### Your objective
Start with the first line of the records below. Output each line exactly, ending with the one that contains "This is the".

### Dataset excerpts

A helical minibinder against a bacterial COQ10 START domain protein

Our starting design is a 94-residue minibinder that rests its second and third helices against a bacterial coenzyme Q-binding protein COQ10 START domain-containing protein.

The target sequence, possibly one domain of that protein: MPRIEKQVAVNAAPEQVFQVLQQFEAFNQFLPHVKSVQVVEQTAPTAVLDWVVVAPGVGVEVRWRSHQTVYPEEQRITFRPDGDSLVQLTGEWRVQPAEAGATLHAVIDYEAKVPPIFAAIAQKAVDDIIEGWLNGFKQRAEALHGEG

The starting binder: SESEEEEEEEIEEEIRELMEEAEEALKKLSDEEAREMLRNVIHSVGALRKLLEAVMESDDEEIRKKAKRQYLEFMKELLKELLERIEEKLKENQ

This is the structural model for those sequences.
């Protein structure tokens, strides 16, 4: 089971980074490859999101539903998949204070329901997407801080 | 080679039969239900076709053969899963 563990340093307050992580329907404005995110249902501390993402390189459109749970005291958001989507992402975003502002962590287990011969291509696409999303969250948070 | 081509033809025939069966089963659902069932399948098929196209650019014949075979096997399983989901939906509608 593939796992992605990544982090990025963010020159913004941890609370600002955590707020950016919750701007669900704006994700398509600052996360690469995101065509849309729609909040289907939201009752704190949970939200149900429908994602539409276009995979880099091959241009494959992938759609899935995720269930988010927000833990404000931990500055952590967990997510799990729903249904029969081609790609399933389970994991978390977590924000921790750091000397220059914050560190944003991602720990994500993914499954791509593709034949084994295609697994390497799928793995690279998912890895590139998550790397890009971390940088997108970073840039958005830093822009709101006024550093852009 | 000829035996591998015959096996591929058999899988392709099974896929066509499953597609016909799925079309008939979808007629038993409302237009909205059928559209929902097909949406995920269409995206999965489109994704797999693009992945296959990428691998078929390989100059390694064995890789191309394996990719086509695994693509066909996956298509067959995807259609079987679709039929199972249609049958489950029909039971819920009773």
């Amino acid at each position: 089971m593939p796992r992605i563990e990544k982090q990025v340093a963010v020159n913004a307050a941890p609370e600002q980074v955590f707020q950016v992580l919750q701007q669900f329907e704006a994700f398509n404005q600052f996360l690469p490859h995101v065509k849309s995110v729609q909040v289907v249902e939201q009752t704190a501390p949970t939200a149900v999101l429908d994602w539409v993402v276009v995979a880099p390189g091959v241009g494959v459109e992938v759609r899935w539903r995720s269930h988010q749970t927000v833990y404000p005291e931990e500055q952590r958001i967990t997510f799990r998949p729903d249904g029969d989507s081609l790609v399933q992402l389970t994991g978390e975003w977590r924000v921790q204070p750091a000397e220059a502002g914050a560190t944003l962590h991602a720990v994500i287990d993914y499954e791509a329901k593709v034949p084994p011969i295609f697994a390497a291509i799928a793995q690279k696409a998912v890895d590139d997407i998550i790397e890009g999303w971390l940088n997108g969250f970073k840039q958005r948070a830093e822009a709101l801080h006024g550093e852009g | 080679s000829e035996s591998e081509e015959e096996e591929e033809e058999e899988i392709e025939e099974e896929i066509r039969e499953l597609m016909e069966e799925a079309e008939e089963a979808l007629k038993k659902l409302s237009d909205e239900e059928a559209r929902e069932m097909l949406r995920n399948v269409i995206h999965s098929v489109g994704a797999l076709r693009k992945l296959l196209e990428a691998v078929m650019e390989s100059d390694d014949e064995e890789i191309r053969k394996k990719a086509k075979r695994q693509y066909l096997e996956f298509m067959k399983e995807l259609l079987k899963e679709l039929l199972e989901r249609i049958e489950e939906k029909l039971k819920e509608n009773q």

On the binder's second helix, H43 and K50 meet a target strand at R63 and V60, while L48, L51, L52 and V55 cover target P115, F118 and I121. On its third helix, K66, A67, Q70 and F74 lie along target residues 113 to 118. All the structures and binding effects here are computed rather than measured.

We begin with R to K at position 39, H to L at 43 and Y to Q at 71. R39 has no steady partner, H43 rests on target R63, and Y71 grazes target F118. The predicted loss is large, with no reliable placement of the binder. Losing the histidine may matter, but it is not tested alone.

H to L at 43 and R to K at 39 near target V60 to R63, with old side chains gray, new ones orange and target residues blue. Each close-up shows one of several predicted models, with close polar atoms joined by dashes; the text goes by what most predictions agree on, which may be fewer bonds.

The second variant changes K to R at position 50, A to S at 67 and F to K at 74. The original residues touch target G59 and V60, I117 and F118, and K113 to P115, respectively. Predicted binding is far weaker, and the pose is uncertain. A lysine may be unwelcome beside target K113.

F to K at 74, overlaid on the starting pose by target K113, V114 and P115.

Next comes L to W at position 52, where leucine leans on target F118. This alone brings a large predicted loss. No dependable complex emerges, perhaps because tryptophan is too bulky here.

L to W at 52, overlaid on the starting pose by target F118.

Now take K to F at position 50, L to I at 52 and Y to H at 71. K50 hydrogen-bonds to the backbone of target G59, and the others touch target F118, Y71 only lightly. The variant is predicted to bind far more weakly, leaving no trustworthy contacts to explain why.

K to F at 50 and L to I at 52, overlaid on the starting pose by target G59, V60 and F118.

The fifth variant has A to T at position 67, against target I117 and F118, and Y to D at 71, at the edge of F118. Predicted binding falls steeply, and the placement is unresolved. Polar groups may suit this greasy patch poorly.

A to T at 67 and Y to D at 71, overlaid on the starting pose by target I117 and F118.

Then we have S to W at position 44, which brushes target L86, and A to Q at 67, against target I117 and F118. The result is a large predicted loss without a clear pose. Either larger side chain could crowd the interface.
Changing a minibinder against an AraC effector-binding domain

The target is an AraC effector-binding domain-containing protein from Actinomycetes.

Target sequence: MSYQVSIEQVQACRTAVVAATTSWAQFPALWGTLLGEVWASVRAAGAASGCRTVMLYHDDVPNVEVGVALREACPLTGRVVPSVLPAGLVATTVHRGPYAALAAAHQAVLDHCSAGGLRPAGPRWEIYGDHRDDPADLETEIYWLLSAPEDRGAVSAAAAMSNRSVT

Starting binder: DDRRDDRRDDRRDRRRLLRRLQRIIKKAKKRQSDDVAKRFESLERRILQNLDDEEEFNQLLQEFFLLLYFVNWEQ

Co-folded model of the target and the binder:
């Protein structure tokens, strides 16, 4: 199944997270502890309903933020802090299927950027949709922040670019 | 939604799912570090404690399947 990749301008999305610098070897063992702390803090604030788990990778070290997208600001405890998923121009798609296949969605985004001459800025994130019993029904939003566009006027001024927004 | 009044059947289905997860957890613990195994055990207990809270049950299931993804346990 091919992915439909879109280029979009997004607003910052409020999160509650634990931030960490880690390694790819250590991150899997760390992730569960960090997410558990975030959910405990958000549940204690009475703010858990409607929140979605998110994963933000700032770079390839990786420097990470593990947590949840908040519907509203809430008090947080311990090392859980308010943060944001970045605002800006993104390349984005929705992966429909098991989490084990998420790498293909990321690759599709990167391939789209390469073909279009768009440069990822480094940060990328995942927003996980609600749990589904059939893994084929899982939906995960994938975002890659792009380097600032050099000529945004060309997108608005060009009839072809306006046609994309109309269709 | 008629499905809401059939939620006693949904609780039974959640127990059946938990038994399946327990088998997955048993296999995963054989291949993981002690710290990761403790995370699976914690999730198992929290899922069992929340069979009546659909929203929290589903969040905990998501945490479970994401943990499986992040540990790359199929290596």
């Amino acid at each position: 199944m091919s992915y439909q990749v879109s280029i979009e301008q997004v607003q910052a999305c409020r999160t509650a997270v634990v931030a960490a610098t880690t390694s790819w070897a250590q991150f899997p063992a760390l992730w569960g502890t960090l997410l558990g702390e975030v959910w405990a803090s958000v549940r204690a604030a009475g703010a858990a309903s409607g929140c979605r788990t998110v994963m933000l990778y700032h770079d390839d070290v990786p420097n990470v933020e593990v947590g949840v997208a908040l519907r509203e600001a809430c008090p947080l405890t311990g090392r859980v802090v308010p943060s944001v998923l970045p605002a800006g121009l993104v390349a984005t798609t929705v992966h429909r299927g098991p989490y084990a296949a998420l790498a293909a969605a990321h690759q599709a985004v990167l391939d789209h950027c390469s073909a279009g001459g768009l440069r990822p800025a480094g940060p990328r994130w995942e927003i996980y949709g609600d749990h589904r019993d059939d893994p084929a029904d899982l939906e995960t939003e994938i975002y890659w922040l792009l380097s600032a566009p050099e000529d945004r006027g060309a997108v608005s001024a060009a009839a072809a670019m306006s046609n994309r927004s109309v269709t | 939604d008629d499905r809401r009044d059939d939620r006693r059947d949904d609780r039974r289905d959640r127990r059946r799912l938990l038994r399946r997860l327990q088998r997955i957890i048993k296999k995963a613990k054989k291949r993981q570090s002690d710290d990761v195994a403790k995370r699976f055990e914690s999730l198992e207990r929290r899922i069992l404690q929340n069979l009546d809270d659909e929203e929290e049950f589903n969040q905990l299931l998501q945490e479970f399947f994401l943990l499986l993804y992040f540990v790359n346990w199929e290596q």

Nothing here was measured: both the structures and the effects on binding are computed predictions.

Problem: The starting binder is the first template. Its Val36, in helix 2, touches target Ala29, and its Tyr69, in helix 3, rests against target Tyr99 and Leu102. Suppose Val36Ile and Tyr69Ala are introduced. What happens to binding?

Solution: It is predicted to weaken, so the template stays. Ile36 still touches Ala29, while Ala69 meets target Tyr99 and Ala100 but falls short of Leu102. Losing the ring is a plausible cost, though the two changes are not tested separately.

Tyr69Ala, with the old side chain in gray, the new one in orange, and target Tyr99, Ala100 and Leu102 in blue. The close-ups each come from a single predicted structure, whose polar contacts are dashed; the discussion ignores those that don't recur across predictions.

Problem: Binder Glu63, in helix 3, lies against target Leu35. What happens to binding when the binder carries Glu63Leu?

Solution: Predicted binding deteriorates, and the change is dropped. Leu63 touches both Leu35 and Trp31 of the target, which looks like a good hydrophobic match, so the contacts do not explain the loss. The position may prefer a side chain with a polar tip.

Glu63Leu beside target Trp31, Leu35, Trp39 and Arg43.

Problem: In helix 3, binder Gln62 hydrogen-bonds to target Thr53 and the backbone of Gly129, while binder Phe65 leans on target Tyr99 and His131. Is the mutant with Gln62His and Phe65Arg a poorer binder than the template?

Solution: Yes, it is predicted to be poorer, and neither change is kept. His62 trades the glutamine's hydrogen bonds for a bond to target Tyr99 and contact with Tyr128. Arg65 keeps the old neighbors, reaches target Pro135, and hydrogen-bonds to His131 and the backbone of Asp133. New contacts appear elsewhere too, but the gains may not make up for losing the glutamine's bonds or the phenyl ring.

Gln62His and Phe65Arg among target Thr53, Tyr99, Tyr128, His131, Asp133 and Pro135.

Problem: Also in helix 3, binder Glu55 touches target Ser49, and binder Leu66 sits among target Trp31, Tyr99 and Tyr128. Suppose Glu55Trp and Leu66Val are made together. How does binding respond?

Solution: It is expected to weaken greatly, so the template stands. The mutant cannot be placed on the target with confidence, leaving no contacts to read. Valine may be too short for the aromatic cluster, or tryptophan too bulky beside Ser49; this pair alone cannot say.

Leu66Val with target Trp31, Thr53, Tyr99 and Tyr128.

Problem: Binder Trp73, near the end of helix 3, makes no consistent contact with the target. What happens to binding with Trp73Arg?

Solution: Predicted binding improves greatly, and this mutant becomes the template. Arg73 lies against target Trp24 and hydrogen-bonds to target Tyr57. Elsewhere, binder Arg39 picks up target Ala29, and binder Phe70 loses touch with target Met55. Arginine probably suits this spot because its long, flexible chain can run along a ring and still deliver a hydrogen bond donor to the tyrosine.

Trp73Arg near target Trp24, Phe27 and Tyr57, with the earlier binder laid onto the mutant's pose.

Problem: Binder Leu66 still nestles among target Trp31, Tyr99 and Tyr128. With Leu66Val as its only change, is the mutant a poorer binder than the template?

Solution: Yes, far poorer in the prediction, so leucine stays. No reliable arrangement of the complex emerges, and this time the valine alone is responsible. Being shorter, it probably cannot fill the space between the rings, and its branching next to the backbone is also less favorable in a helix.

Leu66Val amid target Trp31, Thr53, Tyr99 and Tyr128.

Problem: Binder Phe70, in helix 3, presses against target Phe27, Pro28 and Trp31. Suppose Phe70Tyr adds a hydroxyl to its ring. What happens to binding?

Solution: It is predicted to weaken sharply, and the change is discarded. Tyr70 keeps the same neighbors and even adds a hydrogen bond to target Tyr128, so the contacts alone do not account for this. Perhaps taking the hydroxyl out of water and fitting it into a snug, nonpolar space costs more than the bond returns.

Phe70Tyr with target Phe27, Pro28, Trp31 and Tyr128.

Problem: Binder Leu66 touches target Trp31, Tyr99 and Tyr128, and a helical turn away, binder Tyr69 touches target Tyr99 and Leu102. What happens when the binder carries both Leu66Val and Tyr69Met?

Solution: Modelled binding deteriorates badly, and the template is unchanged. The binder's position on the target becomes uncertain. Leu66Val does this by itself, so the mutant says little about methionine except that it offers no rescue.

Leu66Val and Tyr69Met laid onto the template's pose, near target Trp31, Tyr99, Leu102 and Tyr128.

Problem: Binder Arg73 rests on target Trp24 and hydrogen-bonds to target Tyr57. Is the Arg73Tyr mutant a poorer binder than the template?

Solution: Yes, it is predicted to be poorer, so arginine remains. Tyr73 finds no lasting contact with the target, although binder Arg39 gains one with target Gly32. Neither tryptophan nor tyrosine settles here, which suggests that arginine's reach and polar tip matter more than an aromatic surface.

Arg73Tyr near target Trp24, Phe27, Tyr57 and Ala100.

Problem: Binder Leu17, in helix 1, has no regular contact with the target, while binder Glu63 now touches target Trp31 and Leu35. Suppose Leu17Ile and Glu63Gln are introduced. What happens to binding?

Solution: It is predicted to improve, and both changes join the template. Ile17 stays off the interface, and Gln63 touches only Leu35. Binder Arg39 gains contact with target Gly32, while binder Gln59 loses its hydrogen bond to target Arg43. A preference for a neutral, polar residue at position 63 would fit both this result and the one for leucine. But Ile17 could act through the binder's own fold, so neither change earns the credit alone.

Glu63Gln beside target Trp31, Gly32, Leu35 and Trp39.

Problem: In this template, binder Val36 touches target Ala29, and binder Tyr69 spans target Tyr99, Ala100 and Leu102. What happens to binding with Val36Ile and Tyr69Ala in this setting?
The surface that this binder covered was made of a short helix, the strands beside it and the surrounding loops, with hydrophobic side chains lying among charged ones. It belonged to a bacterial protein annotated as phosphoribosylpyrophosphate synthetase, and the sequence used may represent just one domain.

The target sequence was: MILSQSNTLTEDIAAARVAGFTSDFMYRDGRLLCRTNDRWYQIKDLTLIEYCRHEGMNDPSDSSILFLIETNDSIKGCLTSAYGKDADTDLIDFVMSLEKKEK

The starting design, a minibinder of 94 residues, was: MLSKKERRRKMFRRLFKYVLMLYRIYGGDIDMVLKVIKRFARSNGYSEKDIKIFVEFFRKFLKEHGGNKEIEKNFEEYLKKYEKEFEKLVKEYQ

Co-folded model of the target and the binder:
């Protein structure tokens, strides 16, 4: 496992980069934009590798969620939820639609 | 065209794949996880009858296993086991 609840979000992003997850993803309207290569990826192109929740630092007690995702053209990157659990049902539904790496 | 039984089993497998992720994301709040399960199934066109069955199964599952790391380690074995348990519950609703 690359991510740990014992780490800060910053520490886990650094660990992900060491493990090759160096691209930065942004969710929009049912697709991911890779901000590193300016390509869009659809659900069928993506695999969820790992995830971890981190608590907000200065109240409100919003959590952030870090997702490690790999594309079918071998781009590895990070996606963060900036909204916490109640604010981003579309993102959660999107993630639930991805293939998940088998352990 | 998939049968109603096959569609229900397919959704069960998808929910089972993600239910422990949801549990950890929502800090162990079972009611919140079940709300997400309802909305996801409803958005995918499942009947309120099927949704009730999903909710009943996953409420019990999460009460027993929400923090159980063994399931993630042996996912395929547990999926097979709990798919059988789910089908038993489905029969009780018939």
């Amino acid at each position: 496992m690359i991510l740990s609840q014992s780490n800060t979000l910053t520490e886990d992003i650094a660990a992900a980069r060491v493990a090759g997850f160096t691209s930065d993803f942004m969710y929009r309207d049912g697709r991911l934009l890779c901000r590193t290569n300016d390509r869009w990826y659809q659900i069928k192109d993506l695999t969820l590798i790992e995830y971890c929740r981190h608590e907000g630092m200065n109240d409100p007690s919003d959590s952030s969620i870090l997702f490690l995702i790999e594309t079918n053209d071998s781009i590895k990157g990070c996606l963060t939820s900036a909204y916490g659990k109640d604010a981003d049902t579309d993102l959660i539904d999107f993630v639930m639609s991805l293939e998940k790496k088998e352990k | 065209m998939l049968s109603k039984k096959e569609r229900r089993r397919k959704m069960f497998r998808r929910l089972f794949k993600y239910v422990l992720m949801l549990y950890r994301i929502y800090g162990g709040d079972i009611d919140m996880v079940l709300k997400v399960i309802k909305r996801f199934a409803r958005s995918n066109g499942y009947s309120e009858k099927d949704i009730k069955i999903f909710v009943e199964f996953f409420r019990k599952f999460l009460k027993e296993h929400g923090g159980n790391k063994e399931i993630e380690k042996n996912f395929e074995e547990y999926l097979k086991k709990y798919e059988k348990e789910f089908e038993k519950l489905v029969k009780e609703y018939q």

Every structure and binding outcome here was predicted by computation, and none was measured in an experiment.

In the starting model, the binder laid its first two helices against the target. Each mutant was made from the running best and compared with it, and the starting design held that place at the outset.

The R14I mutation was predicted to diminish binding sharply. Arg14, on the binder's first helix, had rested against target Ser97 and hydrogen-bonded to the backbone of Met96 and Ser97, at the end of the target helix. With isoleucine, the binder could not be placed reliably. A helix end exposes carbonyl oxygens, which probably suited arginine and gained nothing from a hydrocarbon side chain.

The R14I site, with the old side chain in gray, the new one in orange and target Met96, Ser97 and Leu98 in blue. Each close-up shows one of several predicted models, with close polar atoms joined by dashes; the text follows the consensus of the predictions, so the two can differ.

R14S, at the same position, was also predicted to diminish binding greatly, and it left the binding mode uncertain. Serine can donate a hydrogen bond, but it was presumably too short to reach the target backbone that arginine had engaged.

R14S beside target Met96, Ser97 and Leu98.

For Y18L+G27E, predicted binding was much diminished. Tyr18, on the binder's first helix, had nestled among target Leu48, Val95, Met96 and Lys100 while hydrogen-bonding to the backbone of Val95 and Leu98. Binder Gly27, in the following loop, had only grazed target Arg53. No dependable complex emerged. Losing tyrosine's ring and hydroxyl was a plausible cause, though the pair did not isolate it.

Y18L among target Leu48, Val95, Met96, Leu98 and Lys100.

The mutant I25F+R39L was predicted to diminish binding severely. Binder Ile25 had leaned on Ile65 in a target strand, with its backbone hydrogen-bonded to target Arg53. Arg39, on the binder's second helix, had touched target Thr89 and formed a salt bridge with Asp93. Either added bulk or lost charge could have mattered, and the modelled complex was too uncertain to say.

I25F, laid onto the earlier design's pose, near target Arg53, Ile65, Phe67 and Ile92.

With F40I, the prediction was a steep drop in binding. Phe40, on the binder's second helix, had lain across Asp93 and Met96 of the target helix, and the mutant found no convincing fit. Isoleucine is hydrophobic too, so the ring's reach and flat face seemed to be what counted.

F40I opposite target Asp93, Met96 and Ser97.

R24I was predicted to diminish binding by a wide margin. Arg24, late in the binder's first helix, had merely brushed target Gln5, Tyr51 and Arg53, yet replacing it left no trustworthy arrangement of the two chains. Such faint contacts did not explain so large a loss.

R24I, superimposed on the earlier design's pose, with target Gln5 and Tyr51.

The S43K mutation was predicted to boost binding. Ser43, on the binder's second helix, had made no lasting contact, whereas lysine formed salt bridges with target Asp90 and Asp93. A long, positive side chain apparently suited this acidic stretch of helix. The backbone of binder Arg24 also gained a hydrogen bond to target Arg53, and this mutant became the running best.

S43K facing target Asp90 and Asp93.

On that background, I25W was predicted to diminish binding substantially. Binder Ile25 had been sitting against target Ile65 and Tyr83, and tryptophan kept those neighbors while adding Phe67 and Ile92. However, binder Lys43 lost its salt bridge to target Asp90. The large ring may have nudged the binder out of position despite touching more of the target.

### Solved exercise
A helical minibinder against a bacterial COQ10 START domain protein

Our starting design is a 94-residue minibinder that rests its second and third helices against a bacterial coenzyme Q-binding protein COQ10 START domain-containing protein.

The target sequence, possibly one domain of that protein: MPRIEKQVAVNAAPEQVFQVLQQFEAFNQFLPHVKSVQVVEQTAPTAVLDWVVVAPGVGVEVRWRSHQTVYPEEQRITFRPDGDSLVQLTGEWRVQPAEAGATLHAVIDYEAKVPPIFAAIAQKAVDDIIEGWLNGFKQRAEALHGEG

The starting binder: SESEEEEEEEIEEEIRELMEEAEEALKKLSDEEAREMLRNVIHSVGALRKLLEAVMESDDEEIRKKAKRQYLEFMKELLKELLERIEEKLKENQ

This is the structural model for those sequences.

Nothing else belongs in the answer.